We were greeted by a bottle cap alligator, stenciled Americana, and a keg of Miller Lite generously donated by Dave Brinks/Goldmine Saloon. Bill Lavender and Guild guitar led a workshop in the blues. David M held forth on the virtues of firewater, “When I was a poet!”, and Terri turned the podium into a drum kit, setting the record straight with “The Day I Stopped Being Adorable”…did you know that dimples are really cellulite of the face? Family from Alabama, Pacifica and Guerneville, CA showed up.

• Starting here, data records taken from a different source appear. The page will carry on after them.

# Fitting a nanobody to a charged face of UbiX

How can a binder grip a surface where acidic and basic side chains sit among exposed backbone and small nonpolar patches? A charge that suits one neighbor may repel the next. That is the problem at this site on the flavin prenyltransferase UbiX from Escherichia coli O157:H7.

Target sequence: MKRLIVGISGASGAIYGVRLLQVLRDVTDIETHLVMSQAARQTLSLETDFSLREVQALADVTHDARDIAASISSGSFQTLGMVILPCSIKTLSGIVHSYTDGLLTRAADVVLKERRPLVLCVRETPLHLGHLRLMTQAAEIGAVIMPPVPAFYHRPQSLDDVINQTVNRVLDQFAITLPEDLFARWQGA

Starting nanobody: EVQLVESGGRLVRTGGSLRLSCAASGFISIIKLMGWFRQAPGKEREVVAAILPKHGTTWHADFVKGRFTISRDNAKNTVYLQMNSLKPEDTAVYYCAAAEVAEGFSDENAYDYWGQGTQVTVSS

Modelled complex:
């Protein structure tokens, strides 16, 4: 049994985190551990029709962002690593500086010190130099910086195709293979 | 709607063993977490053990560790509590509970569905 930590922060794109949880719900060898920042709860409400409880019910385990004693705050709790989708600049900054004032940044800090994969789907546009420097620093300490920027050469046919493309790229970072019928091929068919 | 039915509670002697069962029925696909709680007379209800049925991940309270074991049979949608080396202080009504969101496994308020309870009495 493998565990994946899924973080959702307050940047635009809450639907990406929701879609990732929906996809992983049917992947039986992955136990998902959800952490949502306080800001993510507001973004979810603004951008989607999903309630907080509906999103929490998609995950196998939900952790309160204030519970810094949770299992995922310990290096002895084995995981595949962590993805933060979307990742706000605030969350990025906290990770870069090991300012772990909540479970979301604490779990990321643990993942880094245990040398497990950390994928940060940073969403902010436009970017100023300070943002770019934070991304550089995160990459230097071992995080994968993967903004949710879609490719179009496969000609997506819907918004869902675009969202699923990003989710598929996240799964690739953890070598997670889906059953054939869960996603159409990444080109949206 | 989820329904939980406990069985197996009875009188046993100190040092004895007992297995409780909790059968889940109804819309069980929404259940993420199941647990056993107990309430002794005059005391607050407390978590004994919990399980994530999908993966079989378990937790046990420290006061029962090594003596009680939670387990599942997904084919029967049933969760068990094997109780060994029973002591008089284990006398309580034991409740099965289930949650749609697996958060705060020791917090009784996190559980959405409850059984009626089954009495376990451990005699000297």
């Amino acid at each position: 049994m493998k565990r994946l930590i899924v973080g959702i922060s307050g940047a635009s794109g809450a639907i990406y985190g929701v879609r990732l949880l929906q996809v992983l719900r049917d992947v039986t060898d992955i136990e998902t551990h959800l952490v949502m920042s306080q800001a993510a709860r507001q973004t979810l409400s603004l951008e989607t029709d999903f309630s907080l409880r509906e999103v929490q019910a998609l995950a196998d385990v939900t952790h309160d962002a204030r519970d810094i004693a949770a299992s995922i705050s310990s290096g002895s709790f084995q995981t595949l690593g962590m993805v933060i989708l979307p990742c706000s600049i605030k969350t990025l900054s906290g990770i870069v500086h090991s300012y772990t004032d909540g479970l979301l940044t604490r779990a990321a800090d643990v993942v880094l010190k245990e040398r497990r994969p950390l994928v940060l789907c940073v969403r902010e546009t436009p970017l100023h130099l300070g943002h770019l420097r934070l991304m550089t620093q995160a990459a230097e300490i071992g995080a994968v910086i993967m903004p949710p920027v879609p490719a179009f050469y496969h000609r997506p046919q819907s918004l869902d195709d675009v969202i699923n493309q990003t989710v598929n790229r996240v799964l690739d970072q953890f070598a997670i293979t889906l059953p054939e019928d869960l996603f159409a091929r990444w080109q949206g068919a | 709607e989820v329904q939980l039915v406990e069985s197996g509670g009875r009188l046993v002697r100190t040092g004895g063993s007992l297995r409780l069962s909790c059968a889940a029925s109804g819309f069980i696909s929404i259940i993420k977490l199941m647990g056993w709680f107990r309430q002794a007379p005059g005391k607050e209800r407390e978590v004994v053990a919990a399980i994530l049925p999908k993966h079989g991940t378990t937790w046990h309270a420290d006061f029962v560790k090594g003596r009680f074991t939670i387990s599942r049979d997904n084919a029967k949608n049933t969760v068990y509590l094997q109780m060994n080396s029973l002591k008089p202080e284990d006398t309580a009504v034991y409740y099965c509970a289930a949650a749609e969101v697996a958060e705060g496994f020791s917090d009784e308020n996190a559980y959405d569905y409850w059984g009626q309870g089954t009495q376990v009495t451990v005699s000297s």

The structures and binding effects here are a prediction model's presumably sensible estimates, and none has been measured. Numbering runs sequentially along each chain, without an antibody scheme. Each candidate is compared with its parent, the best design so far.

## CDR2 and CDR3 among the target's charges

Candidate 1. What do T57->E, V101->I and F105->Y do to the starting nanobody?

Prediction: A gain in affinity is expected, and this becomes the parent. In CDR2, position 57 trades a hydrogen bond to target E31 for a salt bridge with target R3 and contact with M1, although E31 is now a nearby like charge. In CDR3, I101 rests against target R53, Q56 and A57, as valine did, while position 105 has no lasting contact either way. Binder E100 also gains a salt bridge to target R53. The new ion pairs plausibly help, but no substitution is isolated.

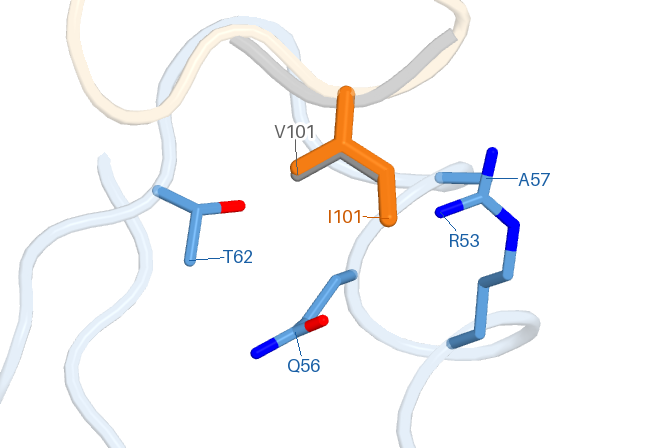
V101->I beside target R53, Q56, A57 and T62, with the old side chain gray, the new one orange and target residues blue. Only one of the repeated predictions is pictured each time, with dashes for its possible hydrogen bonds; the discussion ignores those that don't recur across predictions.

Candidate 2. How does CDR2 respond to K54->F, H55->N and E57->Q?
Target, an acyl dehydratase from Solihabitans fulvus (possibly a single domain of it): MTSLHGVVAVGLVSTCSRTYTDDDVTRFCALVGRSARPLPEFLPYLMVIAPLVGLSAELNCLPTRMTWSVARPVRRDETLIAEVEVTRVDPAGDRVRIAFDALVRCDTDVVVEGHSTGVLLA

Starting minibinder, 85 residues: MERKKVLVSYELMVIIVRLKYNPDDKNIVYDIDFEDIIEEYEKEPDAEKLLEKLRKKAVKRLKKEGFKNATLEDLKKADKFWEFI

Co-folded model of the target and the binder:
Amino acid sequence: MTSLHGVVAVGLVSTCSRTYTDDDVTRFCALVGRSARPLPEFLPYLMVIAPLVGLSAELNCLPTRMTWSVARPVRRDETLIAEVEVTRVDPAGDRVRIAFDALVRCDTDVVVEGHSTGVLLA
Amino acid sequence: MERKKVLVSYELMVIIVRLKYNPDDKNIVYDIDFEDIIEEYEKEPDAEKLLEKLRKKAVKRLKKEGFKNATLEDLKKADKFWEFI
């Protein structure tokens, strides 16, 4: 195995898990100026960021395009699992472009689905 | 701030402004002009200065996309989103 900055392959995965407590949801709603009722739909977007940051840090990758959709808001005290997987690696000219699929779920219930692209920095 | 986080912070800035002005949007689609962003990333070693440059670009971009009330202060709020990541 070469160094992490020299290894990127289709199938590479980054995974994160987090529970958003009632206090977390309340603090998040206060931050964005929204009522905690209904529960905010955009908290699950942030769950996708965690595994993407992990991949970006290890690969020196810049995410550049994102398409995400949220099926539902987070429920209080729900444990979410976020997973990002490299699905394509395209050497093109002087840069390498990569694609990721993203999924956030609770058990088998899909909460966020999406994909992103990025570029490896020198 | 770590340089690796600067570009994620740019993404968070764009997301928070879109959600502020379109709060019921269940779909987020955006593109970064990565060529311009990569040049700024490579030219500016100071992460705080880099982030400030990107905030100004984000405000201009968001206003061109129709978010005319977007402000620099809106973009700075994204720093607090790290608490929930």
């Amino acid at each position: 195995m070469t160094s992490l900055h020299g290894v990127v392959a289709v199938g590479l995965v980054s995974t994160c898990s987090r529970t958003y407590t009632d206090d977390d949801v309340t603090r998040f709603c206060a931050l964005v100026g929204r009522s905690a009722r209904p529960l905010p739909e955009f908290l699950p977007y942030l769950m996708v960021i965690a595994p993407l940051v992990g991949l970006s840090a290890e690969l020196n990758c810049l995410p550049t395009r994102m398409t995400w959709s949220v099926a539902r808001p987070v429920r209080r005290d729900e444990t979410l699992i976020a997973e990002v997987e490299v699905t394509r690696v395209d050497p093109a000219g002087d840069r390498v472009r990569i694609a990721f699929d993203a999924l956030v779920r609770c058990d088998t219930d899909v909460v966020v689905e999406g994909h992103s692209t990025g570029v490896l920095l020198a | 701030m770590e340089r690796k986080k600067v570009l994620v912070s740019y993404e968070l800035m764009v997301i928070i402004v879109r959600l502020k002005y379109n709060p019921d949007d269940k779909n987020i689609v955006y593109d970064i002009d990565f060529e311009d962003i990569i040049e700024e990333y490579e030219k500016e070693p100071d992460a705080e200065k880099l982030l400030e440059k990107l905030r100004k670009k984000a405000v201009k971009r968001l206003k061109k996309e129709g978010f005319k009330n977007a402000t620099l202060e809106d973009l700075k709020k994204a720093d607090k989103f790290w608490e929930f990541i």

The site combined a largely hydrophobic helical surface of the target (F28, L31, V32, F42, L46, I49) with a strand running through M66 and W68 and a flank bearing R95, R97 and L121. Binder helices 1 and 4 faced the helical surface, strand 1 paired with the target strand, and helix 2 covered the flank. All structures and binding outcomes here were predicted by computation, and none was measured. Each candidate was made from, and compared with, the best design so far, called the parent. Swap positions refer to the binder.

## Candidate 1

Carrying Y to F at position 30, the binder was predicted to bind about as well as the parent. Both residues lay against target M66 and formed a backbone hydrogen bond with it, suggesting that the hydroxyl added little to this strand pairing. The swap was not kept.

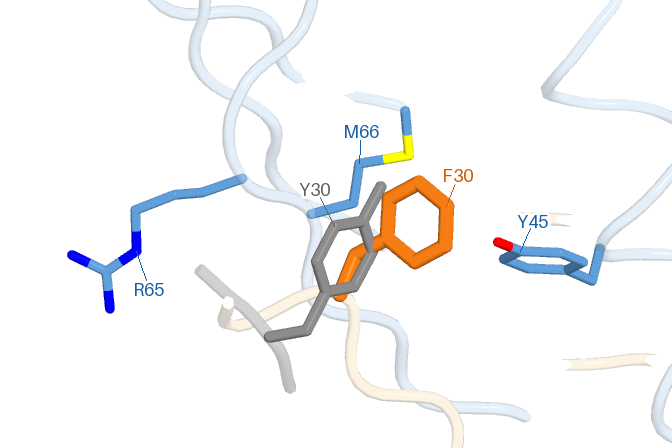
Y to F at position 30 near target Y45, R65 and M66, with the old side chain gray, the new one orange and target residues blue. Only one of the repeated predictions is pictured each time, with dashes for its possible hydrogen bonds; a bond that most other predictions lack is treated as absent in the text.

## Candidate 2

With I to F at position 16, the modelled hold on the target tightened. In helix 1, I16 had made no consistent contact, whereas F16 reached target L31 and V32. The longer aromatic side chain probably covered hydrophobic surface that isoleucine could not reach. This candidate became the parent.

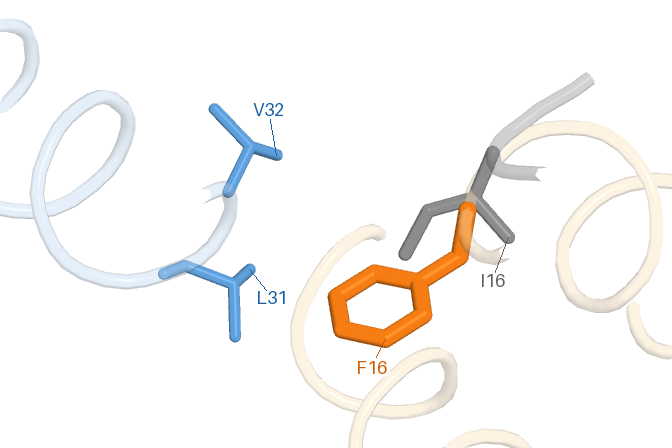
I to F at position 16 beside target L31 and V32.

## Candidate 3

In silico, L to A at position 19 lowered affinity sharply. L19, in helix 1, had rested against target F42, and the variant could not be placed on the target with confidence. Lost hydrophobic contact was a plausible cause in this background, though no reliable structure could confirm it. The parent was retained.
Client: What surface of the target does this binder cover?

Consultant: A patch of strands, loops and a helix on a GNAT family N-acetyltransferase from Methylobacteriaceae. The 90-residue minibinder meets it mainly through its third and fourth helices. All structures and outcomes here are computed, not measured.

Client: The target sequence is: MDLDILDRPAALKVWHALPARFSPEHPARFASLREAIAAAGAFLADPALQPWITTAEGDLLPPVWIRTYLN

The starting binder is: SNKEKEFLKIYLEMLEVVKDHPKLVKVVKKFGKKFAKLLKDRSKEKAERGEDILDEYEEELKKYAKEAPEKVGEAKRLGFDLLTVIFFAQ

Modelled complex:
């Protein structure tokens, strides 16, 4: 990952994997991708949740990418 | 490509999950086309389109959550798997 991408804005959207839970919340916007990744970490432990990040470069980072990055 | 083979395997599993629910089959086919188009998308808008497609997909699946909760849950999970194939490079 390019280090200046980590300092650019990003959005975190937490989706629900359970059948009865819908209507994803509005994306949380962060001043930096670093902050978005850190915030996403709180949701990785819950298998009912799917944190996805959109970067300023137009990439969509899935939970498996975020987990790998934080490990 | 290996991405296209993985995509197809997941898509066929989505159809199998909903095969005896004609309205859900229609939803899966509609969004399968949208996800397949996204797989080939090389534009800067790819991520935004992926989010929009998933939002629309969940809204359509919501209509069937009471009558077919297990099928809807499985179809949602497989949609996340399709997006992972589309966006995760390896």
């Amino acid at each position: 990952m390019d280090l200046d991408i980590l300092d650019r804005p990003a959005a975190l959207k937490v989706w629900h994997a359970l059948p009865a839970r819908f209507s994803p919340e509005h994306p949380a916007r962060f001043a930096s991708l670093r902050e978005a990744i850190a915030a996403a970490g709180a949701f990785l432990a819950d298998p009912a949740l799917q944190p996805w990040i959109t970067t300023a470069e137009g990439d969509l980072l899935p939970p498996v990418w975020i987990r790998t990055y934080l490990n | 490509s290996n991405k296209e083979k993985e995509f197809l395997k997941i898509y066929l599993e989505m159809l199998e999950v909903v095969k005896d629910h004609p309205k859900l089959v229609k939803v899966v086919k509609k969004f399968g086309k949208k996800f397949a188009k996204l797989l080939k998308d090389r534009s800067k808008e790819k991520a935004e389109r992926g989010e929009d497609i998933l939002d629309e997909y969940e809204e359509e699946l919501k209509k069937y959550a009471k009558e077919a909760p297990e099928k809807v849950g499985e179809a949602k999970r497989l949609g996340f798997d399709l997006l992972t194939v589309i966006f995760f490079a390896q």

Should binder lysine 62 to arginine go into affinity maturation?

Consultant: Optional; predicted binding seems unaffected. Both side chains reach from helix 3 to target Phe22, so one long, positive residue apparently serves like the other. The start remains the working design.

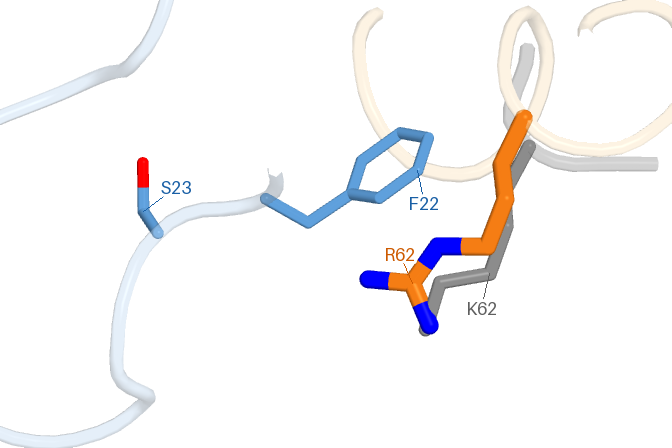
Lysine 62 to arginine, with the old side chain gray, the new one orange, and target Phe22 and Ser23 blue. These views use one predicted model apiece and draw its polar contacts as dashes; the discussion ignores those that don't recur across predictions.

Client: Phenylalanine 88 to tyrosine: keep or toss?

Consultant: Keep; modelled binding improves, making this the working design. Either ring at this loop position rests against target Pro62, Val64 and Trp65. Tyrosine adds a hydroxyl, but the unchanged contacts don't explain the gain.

Laura Mattingly sang about race and becoming. Gregory Corso joined us from the dead and spoke in Italian but nobody understood what he was saying. I heard my father talk about his best friend Chris Dundee, and heard Mohammad Ali say, “It’s okay momma”. A shortwave radio, a 78 rpm record player, 35 mm projector, a tiny ukulele, egg shaker, cabaret and circus music, gave credence to the idea that “all is fair in love and war” whether you be a man or a woman or both at the same time, and other pearls of wisdom.
Oh, Katrina still dumping her cyclonic tears on the gathering, but in that inimitable New Orleans resolve it was just water off the alligator’s back. The Mighty Mississippi keeps rolling and the levees still threaten to break. I hear a party gathering, around a hot jazz band in the Quarter. A Kahlua cake is cooling, gumbo bubbling…sometime soon we will feast on cajun plenty and be reborn in the name of the host.–MR
Sounds like a grand time! Just got a phone call from Danny Kerwick raving about how terrific it was!
Looking forward to seeing you guys in Rochester on Nov. 11.